1.2.4.2 FLS细胞RNA的提取和检测
收集各组FLS细胞,采用TRIzol法提取细胞总RNA。以GAPDH为标准内参,参照promega说明书进行逆转录。荧光定量PCR检测COX2和COX1的表达。COX2引物:上游5′-GCAATTATGAGTTATGTGTT-3′,下游5′-AGTATAATAGGAGAGGTTAGA-3′;COX1引物:上游5′-GGCAGCAGAGTTGGAGGAAT-3′,下游5′-ACTCCGGAGAACAGATGGGA-3′;GAPDH引物:上游5′-TGCACCACCAACTGCTTAG-3′,下游5′-GATGCAGGGATGATGTTC-3′。
1.2.4.3 FLS细胞蛋白的提取和检测
收集上述各组FLS细胞,按说明书提取细胞总蛋白。采用12%分离胶和5%浓缩胶进行聚丙烯酰胺凝胶电泳分离蛋白,PVDF转模后以含5%牛奶的TBST封闭液中封闭2 h。一抗4 ℃孵育过夜,二抗37 ℃孵育2 h。一抗4 ℃孵育过夜,二抗37 ℃孵育2 h。应用凝胶成像系统拍照,通过Image.Pro Plus图像分析综合光密度值,以各组GAPDH作为标准参照,标准化其相应组COX的蛋白表达量。
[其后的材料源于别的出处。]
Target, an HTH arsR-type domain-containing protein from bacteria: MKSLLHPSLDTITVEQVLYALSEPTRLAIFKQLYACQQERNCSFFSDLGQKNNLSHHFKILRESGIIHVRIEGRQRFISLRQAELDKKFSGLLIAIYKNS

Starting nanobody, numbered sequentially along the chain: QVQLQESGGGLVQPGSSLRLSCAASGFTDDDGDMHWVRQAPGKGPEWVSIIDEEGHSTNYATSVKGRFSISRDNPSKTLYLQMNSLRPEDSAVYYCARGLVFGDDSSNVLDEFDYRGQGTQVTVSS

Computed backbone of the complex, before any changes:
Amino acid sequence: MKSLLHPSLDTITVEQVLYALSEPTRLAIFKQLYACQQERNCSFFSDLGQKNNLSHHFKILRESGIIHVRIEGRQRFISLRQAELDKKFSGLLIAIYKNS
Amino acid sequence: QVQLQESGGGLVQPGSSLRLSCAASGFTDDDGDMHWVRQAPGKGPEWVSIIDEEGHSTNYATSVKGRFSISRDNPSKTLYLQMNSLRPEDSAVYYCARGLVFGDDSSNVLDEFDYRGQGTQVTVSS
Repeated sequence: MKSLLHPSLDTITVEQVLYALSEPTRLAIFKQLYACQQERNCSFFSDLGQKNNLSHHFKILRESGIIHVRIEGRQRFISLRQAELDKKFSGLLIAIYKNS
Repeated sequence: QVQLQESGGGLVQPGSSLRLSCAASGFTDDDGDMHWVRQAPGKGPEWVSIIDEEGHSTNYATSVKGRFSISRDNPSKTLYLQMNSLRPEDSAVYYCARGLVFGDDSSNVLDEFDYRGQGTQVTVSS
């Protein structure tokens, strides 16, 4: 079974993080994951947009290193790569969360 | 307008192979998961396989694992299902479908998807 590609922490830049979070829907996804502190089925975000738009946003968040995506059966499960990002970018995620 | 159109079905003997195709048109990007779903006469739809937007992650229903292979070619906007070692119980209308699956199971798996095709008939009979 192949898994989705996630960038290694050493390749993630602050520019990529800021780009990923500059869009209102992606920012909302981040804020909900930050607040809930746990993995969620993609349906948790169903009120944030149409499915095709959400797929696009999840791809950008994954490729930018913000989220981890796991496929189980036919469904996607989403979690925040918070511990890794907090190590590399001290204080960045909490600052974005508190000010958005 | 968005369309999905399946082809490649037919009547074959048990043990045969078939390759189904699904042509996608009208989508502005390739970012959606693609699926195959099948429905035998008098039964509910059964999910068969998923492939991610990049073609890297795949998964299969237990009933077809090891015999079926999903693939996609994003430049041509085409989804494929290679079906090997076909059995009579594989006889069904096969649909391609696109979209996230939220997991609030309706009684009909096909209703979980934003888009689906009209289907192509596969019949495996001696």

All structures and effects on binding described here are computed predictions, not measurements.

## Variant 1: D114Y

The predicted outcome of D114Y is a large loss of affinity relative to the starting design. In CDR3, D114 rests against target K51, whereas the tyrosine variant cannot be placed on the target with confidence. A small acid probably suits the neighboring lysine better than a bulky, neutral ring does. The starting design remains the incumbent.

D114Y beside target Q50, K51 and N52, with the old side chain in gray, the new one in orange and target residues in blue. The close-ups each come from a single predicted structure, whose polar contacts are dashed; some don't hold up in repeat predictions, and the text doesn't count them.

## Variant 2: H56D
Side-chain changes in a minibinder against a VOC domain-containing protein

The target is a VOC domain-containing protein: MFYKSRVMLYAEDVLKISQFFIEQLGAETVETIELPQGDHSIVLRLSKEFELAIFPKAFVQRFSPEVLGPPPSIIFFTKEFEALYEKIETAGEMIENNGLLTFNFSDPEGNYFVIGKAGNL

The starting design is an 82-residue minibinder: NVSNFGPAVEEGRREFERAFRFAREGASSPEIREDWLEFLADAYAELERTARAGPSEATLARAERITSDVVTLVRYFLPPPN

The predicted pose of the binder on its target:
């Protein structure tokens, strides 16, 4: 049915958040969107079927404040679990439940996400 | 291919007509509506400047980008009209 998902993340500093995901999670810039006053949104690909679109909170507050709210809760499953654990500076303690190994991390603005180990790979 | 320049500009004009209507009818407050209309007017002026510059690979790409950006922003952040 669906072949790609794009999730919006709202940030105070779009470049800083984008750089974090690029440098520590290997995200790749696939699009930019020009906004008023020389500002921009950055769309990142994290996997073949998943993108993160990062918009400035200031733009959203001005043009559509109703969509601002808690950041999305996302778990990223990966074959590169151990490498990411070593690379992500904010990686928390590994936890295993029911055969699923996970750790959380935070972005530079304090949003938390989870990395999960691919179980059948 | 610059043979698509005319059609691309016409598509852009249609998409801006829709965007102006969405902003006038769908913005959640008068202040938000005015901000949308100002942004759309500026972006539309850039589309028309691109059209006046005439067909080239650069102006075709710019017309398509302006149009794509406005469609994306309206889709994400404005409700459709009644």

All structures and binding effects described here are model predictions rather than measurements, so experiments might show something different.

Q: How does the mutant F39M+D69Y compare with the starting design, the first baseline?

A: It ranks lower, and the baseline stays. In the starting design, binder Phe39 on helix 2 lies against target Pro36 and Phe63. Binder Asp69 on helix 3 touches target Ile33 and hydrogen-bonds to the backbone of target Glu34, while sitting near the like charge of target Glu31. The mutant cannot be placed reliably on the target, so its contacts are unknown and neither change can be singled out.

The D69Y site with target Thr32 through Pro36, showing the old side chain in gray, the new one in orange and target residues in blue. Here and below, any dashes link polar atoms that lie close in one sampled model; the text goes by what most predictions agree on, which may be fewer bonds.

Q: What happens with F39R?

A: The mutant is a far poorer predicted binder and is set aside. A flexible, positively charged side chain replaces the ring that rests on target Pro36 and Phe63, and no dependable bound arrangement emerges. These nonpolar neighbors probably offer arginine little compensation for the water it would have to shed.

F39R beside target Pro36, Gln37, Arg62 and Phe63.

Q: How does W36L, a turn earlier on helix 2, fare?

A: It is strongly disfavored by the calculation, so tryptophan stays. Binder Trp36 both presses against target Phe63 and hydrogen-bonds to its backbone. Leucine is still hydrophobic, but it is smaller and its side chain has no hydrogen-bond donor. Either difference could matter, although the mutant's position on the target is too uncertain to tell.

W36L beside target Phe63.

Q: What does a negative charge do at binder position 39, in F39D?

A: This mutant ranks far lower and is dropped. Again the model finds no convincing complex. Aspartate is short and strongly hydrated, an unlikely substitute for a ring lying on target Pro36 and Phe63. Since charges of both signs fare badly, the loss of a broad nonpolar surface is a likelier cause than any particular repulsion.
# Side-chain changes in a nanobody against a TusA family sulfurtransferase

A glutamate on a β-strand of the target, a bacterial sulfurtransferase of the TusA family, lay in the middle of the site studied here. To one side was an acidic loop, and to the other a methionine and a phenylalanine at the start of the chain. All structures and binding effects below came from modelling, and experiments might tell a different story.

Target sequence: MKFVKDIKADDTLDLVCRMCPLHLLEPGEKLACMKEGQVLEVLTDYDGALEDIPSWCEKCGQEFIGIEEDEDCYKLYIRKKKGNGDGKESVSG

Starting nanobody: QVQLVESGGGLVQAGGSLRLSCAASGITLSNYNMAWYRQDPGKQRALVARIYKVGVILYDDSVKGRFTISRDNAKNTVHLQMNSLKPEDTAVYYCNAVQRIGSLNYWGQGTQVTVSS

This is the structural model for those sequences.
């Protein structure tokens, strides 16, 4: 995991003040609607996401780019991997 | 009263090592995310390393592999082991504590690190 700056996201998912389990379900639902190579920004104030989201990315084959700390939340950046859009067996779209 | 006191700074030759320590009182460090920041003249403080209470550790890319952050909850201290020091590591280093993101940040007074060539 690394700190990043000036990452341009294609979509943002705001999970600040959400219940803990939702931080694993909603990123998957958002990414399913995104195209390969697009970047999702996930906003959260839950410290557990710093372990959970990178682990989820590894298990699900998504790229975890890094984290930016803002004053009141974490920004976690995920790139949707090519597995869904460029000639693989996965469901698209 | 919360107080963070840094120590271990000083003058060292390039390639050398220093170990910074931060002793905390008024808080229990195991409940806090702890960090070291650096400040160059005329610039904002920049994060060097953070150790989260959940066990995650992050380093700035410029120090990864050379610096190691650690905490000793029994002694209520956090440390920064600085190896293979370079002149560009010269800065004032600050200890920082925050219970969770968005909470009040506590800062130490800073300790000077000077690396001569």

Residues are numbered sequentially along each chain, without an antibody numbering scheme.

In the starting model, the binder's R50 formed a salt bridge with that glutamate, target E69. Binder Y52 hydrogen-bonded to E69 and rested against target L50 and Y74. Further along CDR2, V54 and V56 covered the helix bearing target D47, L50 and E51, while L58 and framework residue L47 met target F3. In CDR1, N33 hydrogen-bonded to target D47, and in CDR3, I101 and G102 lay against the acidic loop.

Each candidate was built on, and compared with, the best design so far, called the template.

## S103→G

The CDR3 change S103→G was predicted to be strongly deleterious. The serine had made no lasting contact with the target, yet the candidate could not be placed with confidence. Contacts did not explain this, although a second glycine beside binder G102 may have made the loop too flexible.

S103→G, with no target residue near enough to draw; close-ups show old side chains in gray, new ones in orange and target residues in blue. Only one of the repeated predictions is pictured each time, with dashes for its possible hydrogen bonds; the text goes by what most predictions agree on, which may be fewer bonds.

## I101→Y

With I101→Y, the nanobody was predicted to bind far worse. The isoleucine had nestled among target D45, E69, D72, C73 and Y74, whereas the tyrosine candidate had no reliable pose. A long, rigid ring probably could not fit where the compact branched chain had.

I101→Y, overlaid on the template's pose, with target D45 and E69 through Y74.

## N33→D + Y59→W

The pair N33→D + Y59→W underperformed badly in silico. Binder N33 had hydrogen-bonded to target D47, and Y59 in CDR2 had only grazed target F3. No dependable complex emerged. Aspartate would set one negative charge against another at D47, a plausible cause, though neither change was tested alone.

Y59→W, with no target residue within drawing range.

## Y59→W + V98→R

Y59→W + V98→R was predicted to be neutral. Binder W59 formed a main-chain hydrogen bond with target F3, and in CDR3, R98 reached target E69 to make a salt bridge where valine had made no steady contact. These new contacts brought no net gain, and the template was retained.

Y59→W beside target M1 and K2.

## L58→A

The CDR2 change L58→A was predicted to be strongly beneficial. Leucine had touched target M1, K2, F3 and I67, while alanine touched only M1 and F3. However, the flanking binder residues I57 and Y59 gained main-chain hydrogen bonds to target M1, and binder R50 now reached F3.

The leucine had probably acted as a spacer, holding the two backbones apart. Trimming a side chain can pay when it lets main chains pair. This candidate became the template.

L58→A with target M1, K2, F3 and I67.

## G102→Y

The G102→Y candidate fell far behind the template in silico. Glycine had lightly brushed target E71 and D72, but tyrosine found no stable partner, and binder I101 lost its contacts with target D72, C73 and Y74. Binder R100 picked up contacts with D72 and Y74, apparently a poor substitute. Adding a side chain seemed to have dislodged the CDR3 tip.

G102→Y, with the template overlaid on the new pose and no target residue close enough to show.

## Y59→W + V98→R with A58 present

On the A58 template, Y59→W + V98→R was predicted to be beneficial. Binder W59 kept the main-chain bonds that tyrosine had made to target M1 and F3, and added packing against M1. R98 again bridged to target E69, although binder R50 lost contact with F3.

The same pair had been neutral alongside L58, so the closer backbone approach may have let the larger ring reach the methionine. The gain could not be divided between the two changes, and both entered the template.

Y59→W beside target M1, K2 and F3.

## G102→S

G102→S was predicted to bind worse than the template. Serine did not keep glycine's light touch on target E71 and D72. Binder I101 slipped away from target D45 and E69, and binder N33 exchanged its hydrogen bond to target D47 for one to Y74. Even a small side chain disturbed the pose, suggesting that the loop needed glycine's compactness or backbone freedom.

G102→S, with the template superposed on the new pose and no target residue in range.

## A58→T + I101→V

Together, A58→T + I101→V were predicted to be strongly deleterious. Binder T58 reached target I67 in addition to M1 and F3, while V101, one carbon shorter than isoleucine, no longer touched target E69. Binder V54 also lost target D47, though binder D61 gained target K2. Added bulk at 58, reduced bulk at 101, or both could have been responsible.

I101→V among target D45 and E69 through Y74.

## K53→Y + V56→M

CON组,1.25、2.50、5.00、10.00、20.00、40.00、80.00、160.00 ng·mL-1TNF-α处理组FLS细胞存活率分别为(100.2±1.2)%、(100.5±2.2)%、(100.5±1.1)%、(107.3±1.1)%、(112.0±2.1)%、(110.2±1.3)%、(104.9±1.4)%、(103.3±1.1)%、(101.4±1.2)%;5.00、10.00、20.00、40.00、80.00 ng·mL-1TNF-α处理组FLS细胞存活率显著高于CON组,差异均有统计学意义(P<0.05)。结果表明,以10.00 ng·mL-1的TNF-α与FLS细胞共同孵育24 h后,FLS细胞存活率最高。因此,本研究选用10 ng·mL-1的TNF-α与FLS细胞共同孵育24 h进行后续试验。
CON组,TNF-α组,0.5、1.0、1.5、2.0、2.5、3.0、3.5、4.0、4.5、5.0 μg·mL-1Dio处理组FLS细胞存活率分别为(100.7±0.5)%、(111.7±2.2)%、(109.8±2.4)%、(83.7±0.5)%、(73.3±0.3)%、(56.8±0.5)%、(55.5±0.3)%、(46.0±0.8)%、(41.4±1.6)%、(29.8±0.2)%、(28.4±0.4)%、(23.6±0.4)%;结果显示,当Dio≥1.0 μg·mL-1时呈剂量依赖性抑制TNF-α诱导的FLS细胞增殖,差异有统计学意义(P<0.05),Dio对TNF-α诱导的FLS细胞的IC50在2~3 μg·mL-1,因此,本研究Dio 1组、Dio 2组、Dio 3组、Dio 4组设定剂量为1、2、3、4 μg·mL-1。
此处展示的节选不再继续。